In Florida, in April 1958, George was born to Joyce and George Waterfield Russell Sr. When he was just six months old, Joyce first abandoned him with his inattentive grandma when his parents divorced. When George was in junior high school, he brought him to Mercer Island, Washington, to live with her new husband when she remarried. According to sources, since he was a teenager, his abandonment issues and his parents’ carelessness have led him into the world of crime.
He had a lengthy criminal history, largely involving thefts and burglaries, and throughout his adolescence and early adulthood, he brazenly broke into houses while families were inside. According to reports, George would frequently stand next to the bed of sleeping women and silently observe them. Police then theorised that he was motivated by twisted sexual enjoyment in his actions. He allegedly ran into difficulty for truancy in 1971, but rather than receiving punishment, he was granted the chance to work at the Mercer Island Police Station.

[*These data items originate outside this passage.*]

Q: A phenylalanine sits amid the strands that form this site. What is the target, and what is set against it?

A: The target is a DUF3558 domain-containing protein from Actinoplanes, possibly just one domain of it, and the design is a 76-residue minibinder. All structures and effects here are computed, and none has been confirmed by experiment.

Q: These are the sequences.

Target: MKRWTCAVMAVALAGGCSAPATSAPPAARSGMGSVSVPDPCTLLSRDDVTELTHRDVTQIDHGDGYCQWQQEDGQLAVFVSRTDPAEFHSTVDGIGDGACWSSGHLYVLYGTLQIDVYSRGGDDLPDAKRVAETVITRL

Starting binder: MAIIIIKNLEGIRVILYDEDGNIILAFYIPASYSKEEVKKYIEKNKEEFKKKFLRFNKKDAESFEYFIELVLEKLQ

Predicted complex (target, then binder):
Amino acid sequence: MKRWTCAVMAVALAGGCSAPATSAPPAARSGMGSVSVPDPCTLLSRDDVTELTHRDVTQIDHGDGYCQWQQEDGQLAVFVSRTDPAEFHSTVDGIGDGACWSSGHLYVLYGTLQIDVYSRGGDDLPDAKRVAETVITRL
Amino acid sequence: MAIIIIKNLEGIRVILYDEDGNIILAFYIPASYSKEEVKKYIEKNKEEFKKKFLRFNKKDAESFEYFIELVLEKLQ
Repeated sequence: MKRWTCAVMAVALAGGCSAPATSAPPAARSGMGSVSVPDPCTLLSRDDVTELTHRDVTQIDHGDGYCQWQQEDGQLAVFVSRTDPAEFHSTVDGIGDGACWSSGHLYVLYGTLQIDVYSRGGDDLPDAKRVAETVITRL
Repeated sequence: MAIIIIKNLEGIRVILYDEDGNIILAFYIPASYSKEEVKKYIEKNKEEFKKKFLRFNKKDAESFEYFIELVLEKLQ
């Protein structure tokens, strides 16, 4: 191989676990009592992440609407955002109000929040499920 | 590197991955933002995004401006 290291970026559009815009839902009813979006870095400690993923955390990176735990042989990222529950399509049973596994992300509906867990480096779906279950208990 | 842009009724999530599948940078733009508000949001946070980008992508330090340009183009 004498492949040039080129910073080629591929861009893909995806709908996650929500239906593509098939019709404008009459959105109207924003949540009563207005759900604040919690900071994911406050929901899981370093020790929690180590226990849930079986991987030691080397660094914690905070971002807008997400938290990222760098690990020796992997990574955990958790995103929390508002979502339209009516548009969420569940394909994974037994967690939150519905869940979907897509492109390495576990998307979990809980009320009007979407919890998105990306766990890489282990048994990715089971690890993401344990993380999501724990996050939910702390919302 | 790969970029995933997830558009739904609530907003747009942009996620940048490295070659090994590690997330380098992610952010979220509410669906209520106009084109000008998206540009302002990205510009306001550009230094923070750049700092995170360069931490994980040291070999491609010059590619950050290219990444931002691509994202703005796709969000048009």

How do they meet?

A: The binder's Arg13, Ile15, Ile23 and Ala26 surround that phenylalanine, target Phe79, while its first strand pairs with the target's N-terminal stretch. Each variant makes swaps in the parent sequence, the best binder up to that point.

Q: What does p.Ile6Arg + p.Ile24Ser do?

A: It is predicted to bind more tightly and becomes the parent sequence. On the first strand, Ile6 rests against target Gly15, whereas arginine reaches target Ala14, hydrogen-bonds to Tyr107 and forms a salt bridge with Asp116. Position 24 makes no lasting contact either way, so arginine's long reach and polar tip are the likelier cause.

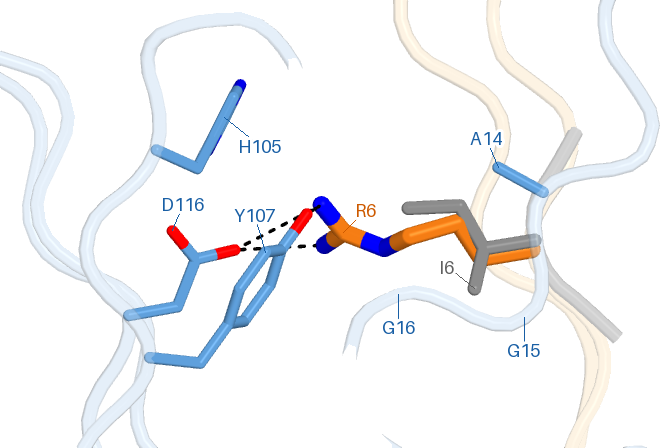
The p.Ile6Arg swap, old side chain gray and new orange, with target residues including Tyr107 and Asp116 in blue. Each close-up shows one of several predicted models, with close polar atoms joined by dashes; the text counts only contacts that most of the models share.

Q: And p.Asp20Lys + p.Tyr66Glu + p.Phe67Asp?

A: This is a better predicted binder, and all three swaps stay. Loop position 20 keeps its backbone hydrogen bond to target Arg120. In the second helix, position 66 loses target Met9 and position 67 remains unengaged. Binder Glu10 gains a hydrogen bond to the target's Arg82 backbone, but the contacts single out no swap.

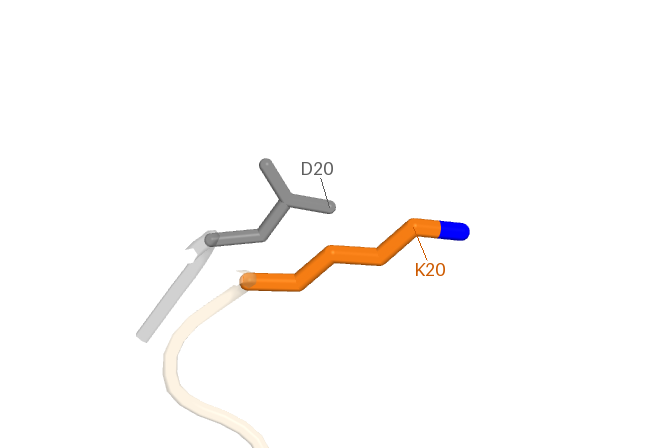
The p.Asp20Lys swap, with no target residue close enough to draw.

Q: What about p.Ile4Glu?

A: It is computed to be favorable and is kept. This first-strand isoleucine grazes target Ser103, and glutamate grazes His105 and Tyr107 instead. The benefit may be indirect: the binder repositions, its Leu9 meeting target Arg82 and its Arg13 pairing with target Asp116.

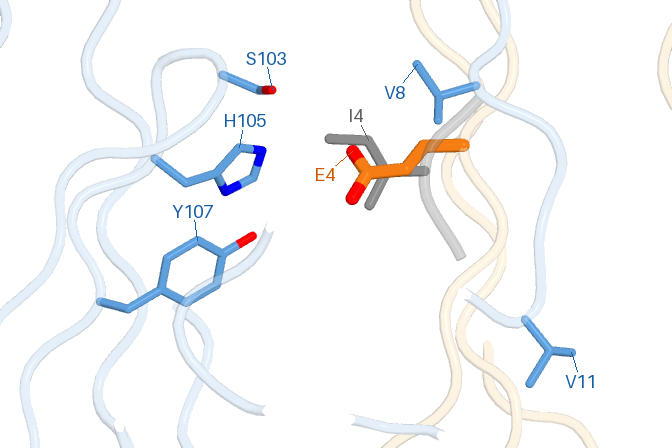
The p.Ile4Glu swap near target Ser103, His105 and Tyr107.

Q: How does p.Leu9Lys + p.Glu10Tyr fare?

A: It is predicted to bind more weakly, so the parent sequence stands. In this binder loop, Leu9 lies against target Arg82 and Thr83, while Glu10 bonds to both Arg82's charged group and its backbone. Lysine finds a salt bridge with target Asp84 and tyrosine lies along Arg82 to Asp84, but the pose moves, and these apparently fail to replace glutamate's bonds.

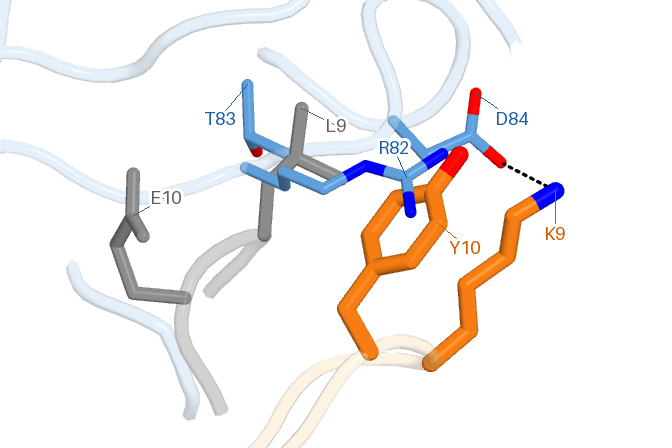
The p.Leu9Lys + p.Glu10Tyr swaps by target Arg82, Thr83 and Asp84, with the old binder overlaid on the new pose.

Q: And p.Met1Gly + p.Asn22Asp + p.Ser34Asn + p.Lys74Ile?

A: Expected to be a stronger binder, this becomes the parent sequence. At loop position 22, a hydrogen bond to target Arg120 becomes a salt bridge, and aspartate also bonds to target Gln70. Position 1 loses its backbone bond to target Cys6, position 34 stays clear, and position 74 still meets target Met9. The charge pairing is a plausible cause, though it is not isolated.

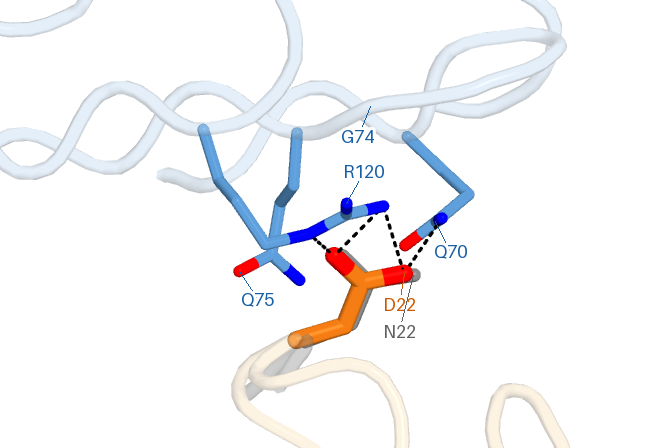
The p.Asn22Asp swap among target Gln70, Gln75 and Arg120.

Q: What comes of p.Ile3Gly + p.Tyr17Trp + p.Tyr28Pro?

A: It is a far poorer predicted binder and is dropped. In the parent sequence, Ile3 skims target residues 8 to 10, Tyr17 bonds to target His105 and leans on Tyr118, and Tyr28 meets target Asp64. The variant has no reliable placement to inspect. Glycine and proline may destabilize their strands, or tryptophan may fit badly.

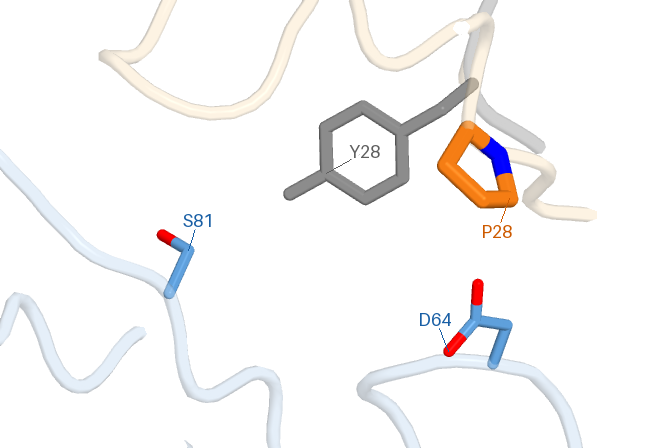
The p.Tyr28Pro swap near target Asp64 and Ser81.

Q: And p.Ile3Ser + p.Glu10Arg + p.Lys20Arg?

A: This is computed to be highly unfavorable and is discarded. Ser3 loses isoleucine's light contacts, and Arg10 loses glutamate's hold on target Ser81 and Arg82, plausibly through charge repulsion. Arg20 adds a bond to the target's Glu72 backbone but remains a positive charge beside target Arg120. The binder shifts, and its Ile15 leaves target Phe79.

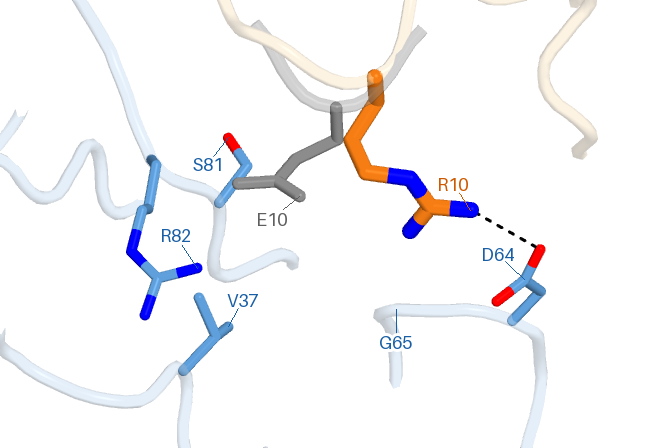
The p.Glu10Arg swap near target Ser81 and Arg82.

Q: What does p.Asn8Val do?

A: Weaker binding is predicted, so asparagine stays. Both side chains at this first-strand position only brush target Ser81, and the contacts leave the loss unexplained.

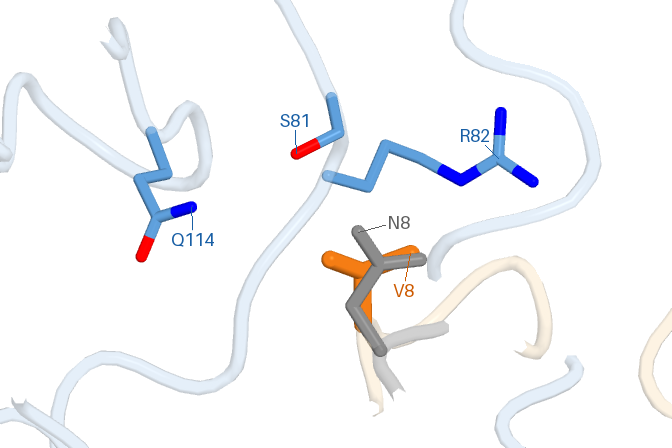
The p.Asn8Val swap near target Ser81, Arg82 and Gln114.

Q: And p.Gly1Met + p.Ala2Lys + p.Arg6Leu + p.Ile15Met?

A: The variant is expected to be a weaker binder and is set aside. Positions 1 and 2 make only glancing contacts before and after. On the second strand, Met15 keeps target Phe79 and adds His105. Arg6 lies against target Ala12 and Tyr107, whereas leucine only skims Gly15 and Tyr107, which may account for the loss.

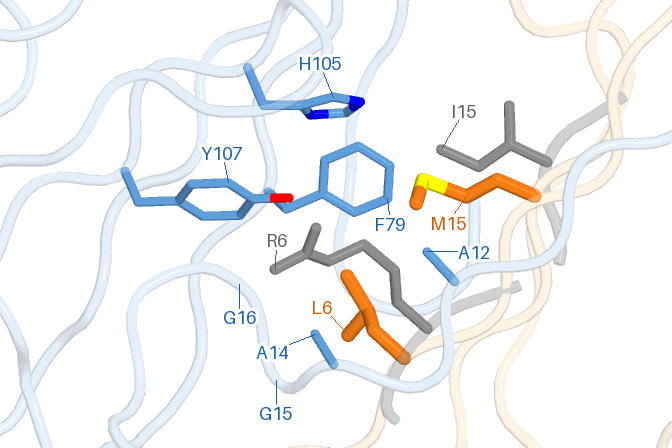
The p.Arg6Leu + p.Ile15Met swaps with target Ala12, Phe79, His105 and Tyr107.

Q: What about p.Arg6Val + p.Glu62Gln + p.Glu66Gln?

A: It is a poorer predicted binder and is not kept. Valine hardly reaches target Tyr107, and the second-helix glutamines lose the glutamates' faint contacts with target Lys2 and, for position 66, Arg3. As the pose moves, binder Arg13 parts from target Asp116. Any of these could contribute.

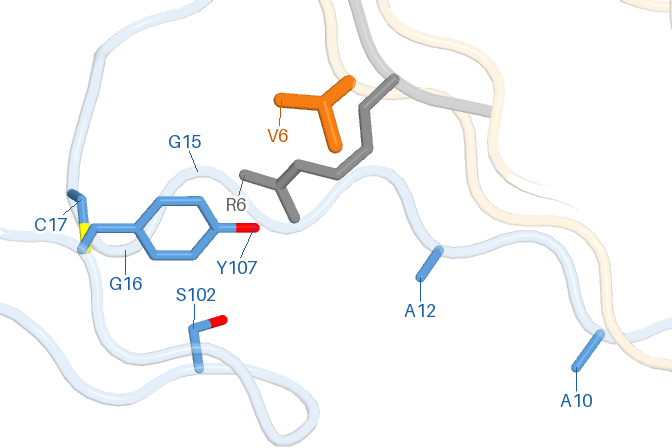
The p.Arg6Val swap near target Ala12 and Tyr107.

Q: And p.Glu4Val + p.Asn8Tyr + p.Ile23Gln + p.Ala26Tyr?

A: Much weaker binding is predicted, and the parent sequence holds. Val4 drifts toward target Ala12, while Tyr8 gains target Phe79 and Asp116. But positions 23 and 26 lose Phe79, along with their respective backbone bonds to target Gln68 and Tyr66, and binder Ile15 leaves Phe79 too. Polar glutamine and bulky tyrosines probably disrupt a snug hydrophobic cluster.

He would later exploit this experience, according to the episode, to make women feel at ease around him as he frequented cocktail lounges in the Seattle area in quest of hookups. He apparently got caught impersonating a police officer and was expelled from the club. A few months after this encounter, he killed Mary. After a specialist in sexualized crime claimed the killings were the work of one person, the detectives focused their attention on him. After Mary’s semen matched his blood type, the suspicions gained ground.
Finding evidence linking George to the deaths of all three women was the main obstacle the detectives had to overcome. The missing rings from the bodies of Carol Bleethe and Randi Levine were ultimately connected to him. A pickup George rented the night Mary was killed had small blood spots on it, too, according to the forensics team. On September 12, 1990, he was taken into custody after the bloodstain that had been recovered matched the victim’s blood type. Although he boasted in phone interviews about being an admirer of Ted Bundy, George pleaded innocent to all charges.
Both the prosecution and defence called specialists in sexual homicide and behavioural profiling to testify during George’s trial in late 1991. Additionally, the prosecutors were successful in getting the contentious DNA results for the blood, semen, and hair stains admitted into evidence. Famous FBI behaviourist John Douglas testified that he discovered a pattern in all the rapes and killings, and that the near proximity of all three homicides led to a single offender.
The testimony made it possible for the jury to determine beyond a reasonable doubt and circumstantial evidence that the three corpses were all the distinct “signature” of a single sociopathic killer. In November 1991, George was convicted responsible for two charges of aggravated first-degree murder in addition to one count of first-degree murder. He received two life sentences with an additional 28 years from the court. The 65-year-old is currently a prisoner in the Clallam Bay Corrections Centre, according to court records.